Endocrine Abstracts

Background: Although it has been conceived that type 2 diabetes mellitus (DM2) is associated with increased myocardial triglyceride (TG) accumulation, it is unknown whether this can be influenced by modifying plasma non-esterified fatty acids (NEFA) levels. We therefore determined in uncomplicated DM2 whether modifications in plasma NEFA influence myocardial TG content and myocardial function.

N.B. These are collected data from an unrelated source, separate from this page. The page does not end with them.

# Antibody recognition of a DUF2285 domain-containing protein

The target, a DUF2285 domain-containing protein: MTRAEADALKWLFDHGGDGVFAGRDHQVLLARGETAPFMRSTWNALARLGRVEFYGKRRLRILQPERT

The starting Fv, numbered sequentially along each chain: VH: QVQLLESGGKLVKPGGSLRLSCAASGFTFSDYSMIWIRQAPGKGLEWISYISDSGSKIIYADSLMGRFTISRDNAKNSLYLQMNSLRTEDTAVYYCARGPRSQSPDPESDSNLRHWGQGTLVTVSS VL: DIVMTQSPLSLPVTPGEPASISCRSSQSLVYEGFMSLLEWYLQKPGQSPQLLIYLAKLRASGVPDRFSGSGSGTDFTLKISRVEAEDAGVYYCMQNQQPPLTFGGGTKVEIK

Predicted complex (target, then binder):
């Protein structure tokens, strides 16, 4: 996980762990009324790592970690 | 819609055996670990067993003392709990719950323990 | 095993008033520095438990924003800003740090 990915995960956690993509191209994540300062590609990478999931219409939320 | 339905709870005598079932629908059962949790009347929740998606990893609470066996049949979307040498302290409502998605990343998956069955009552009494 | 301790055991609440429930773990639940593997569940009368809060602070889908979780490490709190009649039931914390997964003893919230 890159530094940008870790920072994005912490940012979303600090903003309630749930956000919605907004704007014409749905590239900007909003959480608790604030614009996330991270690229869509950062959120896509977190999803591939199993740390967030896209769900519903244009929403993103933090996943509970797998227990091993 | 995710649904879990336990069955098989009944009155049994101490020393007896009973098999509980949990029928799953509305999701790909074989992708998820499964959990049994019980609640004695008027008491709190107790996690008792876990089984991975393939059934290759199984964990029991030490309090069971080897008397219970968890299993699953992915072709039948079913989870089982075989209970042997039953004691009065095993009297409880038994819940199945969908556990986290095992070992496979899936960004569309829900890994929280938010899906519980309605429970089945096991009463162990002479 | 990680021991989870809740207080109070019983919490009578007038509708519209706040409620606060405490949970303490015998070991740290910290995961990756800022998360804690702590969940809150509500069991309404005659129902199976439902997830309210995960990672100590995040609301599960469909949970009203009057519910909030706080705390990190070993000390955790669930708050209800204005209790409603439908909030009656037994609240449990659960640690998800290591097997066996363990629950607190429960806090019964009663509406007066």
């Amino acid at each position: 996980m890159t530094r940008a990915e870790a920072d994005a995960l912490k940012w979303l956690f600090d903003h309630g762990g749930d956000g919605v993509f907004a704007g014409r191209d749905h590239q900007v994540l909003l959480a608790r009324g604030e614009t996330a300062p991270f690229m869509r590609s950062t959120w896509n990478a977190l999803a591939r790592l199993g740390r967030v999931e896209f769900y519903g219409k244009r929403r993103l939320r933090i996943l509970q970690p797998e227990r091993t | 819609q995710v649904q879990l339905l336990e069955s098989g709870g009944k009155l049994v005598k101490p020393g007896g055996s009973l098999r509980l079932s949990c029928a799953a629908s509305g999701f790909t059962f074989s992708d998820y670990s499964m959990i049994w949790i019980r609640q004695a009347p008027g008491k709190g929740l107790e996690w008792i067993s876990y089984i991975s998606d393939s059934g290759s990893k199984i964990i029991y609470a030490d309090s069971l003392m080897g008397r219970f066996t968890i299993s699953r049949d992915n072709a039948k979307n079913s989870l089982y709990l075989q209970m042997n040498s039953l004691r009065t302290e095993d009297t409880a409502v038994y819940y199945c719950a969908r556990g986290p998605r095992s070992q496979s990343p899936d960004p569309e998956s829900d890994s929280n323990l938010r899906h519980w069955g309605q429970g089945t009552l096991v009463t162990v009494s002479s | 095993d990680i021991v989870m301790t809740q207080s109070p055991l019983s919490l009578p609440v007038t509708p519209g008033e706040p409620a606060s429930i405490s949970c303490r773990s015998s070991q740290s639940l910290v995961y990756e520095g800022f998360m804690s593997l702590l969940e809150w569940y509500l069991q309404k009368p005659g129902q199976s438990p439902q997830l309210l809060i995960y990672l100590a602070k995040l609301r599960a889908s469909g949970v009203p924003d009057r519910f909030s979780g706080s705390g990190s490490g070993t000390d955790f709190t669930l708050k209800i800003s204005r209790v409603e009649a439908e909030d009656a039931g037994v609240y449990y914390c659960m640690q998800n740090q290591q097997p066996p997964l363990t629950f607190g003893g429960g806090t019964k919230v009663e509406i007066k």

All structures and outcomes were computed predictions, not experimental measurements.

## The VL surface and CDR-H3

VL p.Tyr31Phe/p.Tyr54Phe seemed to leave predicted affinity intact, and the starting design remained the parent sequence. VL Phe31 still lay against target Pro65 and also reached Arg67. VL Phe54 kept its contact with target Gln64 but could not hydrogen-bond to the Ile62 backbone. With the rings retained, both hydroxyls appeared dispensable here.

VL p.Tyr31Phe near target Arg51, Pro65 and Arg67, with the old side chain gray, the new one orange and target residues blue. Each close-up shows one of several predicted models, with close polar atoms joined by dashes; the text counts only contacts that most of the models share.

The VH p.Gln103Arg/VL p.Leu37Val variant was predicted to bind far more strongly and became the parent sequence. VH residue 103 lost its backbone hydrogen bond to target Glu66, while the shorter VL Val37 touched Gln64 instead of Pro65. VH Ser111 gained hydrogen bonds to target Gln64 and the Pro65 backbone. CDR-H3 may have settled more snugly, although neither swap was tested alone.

Research design and methods: Myocardial TG content and left ventricular (LV) function were determined using proton magnetic resonance spectroscopy and MRI respectively at 1.5 T (Gyroscan ACS/NT15, Philips) in 11 subjects with uncomplicated DM2 (mean age±S.D.: 59.8±5.4 years, BMI 26.2±0.9 kg/m², HbA1c: 6.0±0.2%) before and after 3 days of a very low calorie diet (VLCD, 473 kcal/day, to increase plasma NEFA levels) and after 3 days of a VLCD complemented with the administration of acipimox (4×250 mg during the last day of caloric restriction, to decrease NEFA levels). The percentage (%) of myocardial TG was calculated as TG/water×100. Myocardial function was calculated as ejection fraction (EF) for systolic function, and the ratio between early and atrial filling phase (E/A ratio) for diastolic function.

Results: A VLCD increased plasma levels of NEFA, from (mean±S.E.M.) 0.50±0.08 mmol/l (baseline) to 0.91±0.15 (P=0.023), associated with myocardial TG accumulation (from 0.66±0.09% (baseline) to 0.98±0.16% (P=0.028), and a decrease in E/A ratio (from 1.00±0.05 (baseline) to 0.90±0.06 (P=0.002). After the VLCD with acipimox, plasma NEFA levels decreased (to 0.24±0.05 mmol/l, P=0.002) and myocardial TG content and diastolic function returned to baseline values.

Conclusion: A short-term VLCD induces myocardial TG accumulation in patients with uncomplicated DM2, and is associated with changes in diastolic function. Administration of acipimox during the VLCD reduced myocardial TG accumulation together with plasma NEFA level in conjunction with diastolic heart function. These data stress the relation between plasma NEFA levels and myocardial TG accumulation in DM2.